Há três dias, os parentes, que acusam o Kremlin de ter assassinado Navalny e de querer ocultar as evidências de suas ações, tentam recuperar o corpo, mas sem sucesso.
"A mãe de Alexei e seus advogados chegaram ao necrotério no início da manhã. Não receberam permissão para entrar. Um dos advogados foi expulso com empurrões", anunciou nas redes sociais Kira Yarmish, que trabalhava como porta-voz do ativista.
Ela disse que a mãe do ativista, Luidmila Navalnaya, não foi autorizada a entrar no necrotério onde supostamente está o corpo em Salekhard, a capital regional, que fica a 50 quilômetros da prisão onde as autoridades afirmam que Navalny faleceu.
- "Eles mentem" -
Yarmish afirmou que o Comitê de Investigação, responsável pelas investigações penais na Rússia, comunicou que o inquérito sobre a morte de Navalny "foi prolongado".
"Não se sabe até quando vai prosseguir.
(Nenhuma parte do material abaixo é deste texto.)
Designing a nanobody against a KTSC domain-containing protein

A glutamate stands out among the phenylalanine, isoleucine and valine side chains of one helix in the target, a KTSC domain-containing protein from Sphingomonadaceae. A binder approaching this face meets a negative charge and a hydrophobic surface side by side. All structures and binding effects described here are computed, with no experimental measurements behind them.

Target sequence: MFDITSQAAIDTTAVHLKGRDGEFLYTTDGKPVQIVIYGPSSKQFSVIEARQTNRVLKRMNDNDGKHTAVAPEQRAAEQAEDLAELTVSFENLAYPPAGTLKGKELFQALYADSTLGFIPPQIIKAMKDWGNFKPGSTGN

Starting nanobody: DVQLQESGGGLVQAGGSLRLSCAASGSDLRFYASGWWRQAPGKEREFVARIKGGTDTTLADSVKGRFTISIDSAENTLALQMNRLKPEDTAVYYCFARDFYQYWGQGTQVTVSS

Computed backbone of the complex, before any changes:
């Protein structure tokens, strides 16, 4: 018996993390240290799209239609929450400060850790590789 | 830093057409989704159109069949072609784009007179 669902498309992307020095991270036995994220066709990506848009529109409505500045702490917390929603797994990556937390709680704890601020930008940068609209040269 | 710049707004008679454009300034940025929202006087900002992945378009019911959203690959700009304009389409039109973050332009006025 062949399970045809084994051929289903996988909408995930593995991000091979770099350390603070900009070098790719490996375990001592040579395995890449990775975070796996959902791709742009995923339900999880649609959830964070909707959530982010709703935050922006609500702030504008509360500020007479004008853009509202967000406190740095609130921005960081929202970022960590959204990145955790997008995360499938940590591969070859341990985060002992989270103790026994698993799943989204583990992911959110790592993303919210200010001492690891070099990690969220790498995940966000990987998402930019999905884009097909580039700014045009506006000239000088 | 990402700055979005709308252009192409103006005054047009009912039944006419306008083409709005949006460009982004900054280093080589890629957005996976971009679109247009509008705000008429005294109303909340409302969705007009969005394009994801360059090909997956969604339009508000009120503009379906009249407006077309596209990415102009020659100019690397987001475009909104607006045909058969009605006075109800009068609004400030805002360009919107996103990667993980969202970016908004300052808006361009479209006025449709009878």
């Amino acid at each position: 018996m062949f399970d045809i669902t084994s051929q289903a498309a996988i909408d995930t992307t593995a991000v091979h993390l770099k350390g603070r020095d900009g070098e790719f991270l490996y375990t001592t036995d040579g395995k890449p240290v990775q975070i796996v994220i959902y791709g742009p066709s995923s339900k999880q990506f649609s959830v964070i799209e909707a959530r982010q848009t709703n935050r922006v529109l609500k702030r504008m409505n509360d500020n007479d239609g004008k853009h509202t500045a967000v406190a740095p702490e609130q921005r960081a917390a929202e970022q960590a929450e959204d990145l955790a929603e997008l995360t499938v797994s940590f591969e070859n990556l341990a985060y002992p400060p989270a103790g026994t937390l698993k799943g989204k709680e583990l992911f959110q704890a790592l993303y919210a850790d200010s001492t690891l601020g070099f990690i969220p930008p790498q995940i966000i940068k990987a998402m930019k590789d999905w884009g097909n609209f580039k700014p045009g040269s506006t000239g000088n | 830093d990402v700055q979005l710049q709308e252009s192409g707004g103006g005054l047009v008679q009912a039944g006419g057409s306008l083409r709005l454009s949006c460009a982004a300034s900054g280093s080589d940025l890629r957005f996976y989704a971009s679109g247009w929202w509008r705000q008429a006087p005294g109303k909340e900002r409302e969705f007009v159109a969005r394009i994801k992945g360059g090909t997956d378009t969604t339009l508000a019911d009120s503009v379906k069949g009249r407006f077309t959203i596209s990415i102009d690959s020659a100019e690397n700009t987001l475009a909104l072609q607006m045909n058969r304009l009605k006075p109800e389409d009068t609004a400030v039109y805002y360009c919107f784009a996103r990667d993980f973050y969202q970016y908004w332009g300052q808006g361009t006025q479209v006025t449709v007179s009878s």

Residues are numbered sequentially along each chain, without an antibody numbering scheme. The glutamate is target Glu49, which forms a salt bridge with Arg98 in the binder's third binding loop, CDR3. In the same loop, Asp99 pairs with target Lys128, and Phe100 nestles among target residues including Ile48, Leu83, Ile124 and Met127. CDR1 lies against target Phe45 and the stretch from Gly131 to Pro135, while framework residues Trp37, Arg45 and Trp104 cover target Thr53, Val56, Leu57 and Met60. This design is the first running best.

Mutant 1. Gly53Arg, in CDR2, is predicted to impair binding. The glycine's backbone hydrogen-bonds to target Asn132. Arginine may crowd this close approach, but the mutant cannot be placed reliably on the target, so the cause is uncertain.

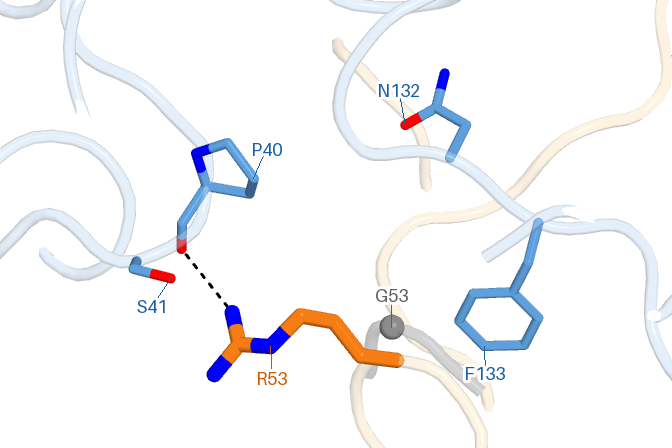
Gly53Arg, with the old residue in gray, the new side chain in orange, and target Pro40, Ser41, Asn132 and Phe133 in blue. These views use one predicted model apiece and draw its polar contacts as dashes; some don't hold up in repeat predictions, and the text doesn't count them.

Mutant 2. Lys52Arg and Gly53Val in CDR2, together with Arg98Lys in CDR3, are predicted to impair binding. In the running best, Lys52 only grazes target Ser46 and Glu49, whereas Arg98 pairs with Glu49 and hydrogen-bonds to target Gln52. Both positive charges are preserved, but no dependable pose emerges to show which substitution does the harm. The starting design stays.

A causa da morte continua sendo 'indeterminada'. Eles mentem, tentam ganhar tempo e nem sequer escondem", completou
O Kremlin confirmou que a investigação "segue em curso" e não chegou a nenhuma conclusão "até o momento".
"Nestas circunstâncias, diante da falta de informação, acreditamos que é absolutamente inaceitável fazer declarações tão odiosas", afirmou o porta-voz da presidência russa, Dmitri Peskov.
A mãe do ativista, Liudmila Navalnaya, compareceu no sábado com um advogado à colônia penal de segurança máxima número 3, um uma área remota a quase 2.000 quilômetros de Moscou.
O Serviço Penitenciário Russo (FSIN) informou que Alexei Navalny morreu na sexta-feira, depois que perdeu a consciência durante uma caminhada.
Ele estava detido desde seu retorno à Rússia no início de 2021, após sofrer um grave envenenamento, e enfrentava problemas de saúde há vários meses.
Durante sua reclusão, Navalny passou quase 300 dias em uma cela disciplinar, em condições rigorosas de isolamento.
Putin, que nunca mencionou Navalny por seu nome, não fez qualquer comentário sobre a morte de Navalny, que aconteceu um mês antes das eleições presidenciais russas, nas quais o chefe de Estado, de maneira previsível, deve conquistar um novo mandato de seis anos.
- Yulia Navalnaya ataca Putin -
A viúva do opositor russo acusou nesta segunda-feira o presidente da Rússia de matar o seu marido e prometeu que continuará lutando pela "liberdade" do seu país.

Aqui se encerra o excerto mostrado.